• [Exercise objective]: Every line from the one holding "L56→I and V52→H" through the one holding "L100→F among target" in the data below must be returned exactly, both ends included, with pictures left out and nothing else added.

• [Record extracts]:
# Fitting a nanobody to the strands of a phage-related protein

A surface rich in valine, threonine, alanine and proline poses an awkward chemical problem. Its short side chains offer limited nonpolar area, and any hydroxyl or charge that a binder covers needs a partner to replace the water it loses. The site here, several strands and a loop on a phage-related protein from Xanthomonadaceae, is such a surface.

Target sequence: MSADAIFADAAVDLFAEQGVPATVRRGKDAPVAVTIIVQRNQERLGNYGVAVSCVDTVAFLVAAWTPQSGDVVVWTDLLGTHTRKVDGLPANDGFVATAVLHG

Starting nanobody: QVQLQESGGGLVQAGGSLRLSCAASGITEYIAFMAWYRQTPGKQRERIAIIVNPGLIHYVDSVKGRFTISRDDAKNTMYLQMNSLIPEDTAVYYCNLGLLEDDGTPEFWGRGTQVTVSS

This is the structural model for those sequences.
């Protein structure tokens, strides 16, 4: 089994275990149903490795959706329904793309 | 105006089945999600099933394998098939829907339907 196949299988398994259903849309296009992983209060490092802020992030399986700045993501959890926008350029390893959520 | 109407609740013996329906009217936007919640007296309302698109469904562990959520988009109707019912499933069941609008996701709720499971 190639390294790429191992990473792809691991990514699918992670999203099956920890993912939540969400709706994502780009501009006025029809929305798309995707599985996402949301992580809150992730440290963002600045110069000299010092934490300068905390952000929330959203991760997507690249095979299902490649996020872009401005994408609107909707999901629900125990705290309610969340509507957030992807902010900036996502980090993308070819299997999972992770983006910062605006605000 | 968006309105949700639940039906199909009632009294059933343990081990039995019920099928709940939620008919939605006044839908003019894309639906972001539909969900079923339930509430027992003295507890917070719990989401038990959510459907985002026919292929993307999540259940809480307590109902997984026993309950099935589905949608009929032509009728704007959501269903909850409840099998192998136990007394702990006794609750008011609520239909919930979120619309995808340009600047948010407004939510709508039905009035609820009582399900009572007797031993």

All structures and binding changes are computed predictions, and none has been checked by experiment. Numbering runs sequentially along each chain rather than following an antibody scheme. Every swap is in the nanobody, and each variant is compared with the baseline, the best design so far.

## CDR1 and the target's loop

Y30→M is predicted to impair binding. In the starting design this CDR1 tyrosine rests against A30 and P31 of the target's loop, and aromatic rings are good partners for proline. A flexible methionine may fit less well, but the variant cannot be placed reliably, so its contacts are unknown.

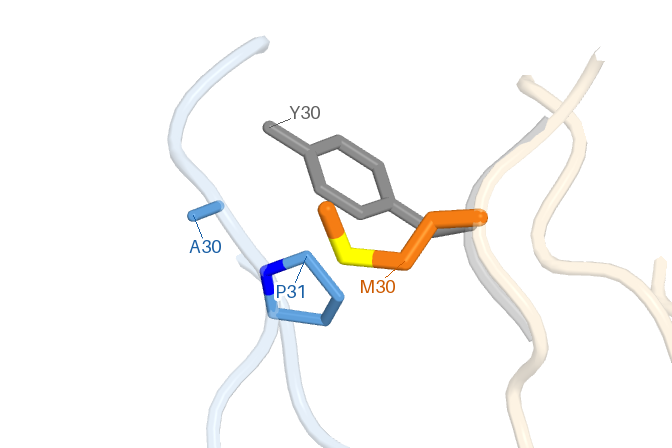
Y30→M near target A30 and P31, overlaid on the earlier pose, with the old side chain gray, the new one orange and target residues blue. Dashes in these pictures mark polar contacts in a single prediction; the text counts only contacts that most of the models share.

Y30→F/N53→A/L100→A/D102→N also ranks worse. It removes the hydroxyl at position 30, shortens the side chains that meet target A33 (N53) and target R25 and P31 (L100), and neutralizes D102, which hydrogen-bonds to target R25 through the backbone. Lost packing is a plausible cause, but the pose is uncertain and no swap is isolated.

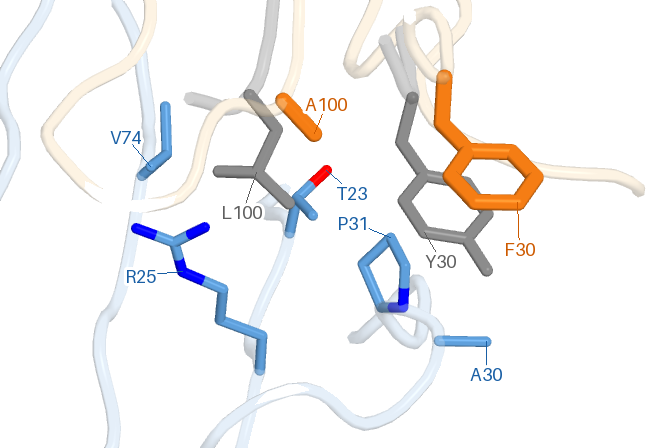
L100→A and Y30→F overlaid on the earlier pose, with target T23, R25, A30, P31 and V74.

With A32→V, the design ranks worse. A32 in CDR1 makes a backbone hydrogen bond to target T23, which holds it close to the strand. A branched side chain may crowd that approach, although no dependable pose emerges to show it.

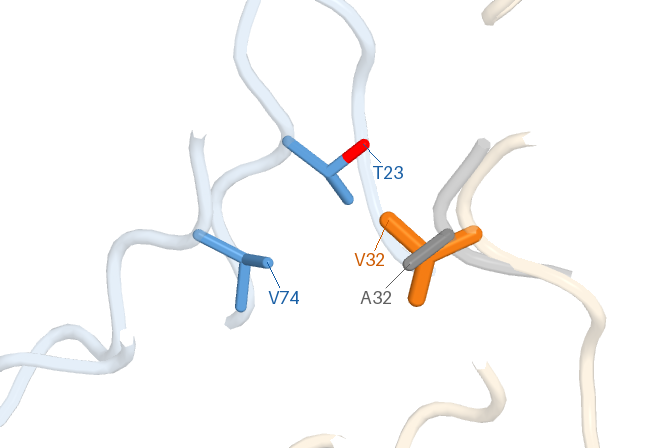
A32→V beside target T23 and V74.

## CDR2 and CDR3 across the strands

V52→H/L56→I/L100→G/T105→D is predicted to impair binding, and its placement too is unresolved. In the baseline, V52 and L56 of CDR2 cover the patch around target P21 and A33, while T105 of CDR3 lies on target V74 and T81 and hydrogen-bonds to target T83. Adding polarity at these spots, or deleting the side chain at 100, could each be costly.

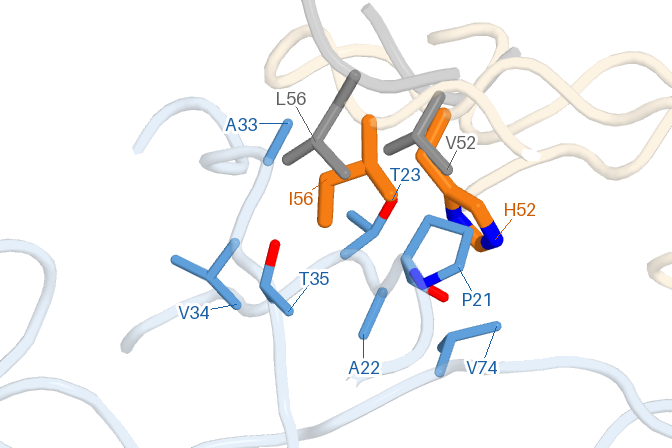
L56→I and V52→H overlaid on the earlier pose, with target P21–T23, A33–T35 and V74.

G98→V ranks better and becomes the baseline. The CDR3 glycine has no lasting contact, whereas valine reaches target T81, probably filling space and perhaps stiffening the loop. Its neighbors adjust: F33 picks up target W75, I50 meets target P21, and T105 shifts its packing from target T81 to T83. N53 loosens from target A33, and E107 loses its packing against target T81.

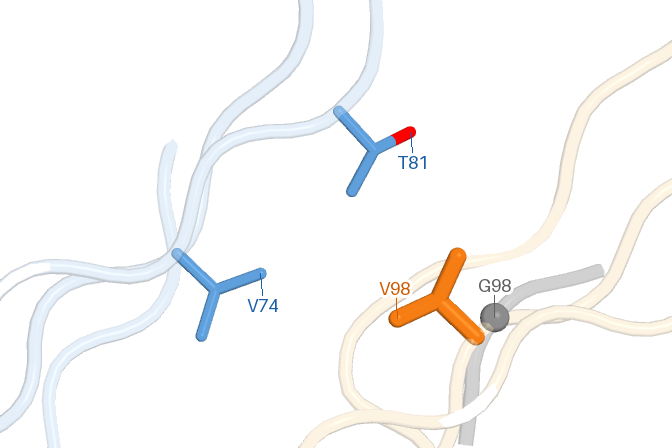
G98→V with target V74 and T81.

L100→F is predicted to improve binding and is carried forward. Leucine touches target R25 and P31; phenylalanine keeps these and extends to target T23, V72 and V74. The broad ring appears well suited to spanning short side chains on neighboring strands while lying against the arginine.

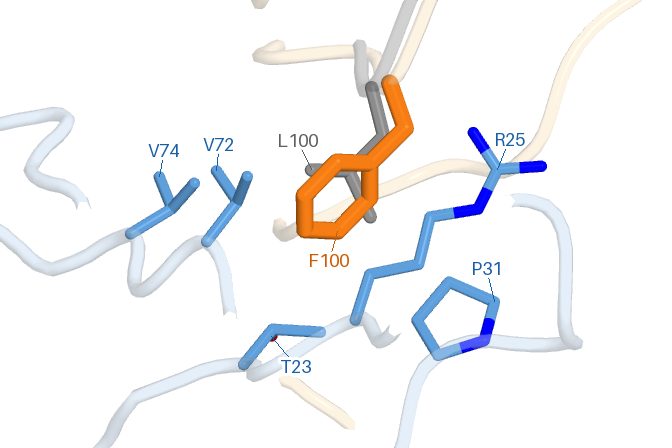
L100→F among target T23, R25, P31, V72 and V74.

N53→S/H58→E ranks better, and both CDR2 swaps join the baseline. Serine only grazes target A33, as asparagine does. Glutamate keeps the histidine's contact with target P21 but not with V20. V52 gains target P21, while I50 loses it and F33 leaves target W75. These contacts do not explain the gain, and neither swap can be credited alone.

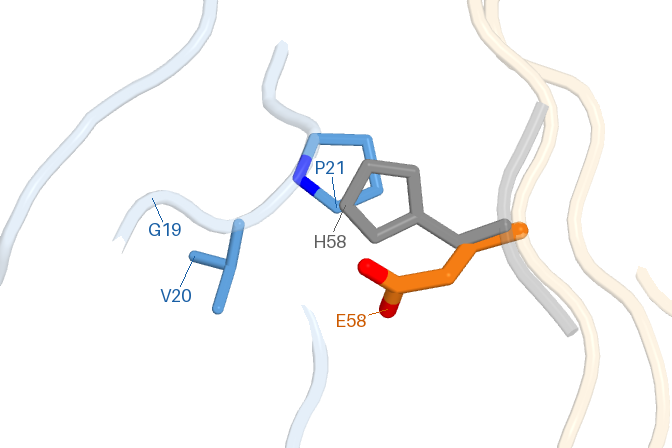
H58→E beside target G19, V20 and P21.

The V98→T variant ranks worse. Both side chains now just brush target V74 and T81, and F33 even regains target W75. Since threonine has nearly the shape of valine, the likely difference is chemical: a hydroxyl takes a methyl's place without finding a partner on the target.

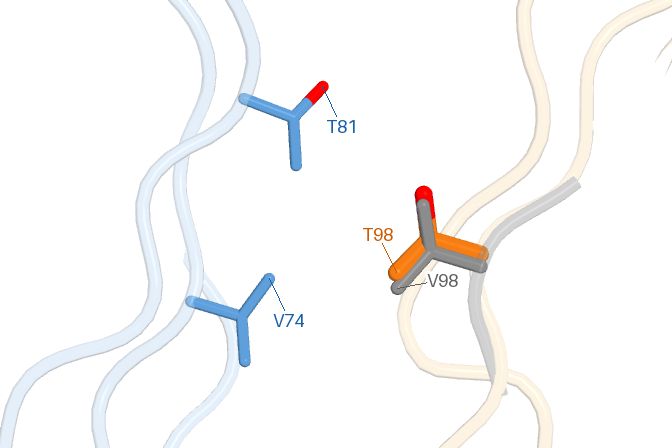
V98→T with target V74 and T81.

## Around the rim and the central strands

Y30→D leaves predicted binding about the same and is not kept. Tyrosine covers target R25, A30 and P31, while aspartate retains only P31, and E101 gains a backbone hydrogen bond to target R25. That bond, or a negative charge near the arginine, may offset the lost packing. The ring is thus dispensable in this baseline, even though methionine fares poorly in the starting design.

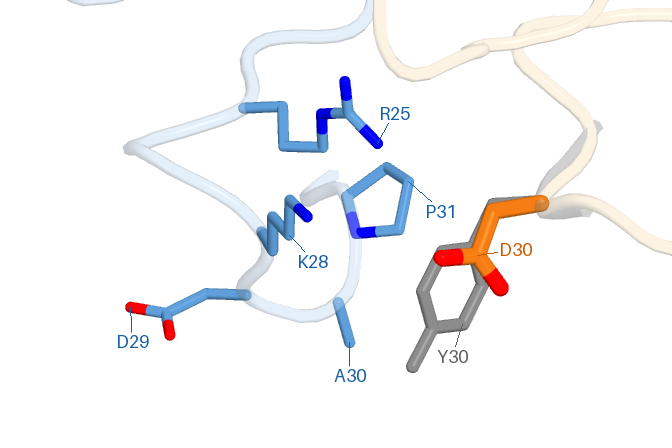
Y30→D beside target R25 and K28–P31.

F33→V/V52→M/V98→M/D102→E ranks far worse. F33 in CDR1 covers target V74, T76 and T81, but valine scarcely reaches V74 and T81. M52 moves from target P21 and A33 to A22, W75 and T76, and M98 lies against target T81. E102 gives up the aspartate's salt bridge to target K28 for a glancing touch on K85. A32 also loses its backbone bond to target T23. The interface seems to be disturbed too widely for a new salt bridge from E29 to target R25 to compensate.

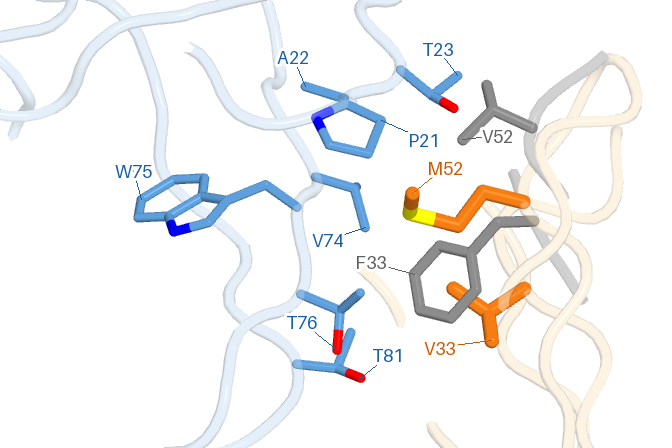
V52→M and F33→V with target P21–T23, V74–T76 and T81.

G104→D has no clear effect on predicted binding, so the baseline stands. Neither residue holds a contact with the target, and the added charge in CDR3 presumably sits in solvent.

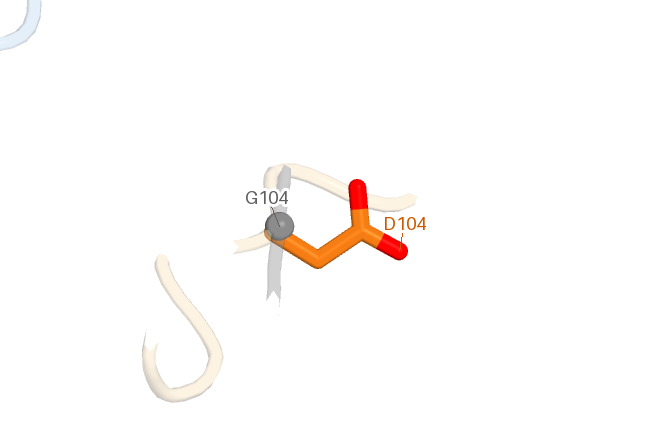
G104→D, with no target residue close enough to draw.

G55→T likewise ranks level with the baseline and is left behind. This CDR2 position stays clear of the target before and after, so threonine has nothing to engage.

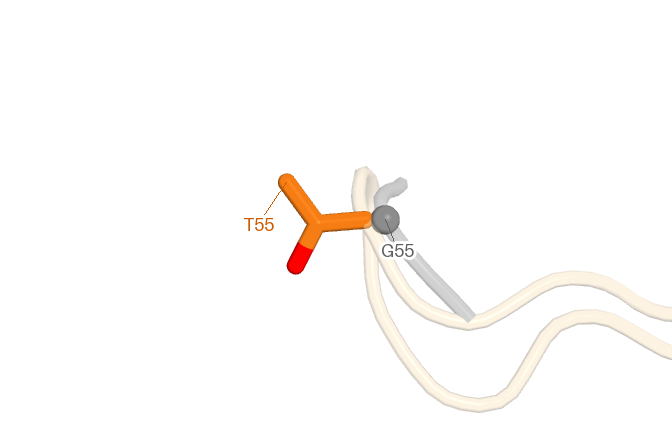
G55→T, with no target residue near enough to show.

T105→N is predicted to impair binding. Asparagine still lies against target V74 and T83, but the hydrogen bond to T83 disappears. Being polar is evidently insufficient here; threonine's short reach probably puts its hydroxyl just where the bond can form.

• [Answer for the task]:
L56→I and V52→H overlaid on the earlier pose, with target P21–T23, A33–T35 and V74.

G98→V ranks better and becomes the baseline. The CDR3 glycine has no lasting contact, whereas valine reaches target T81, probably filling space and perhaps stiffening the loop. Its neighbors adjust: F33 picks up target W75, I50 meets target P21, and T105 shifts its packing from target T81 to T83. N53 loosens from target A33, and E107 loses its packing against target T81.

G98→V with target V74 and T81.

L100→F is predicted to improve binding and is carried forward. Leucine touches target R25 and P31; phenylalanine keeps these and extends to target T23, V72 and V74. The broad ring appears well suited to spanning short side chains on neighboring strands while lying against the arginine.

L100→F among target T23, R25, P31, V72 and V74.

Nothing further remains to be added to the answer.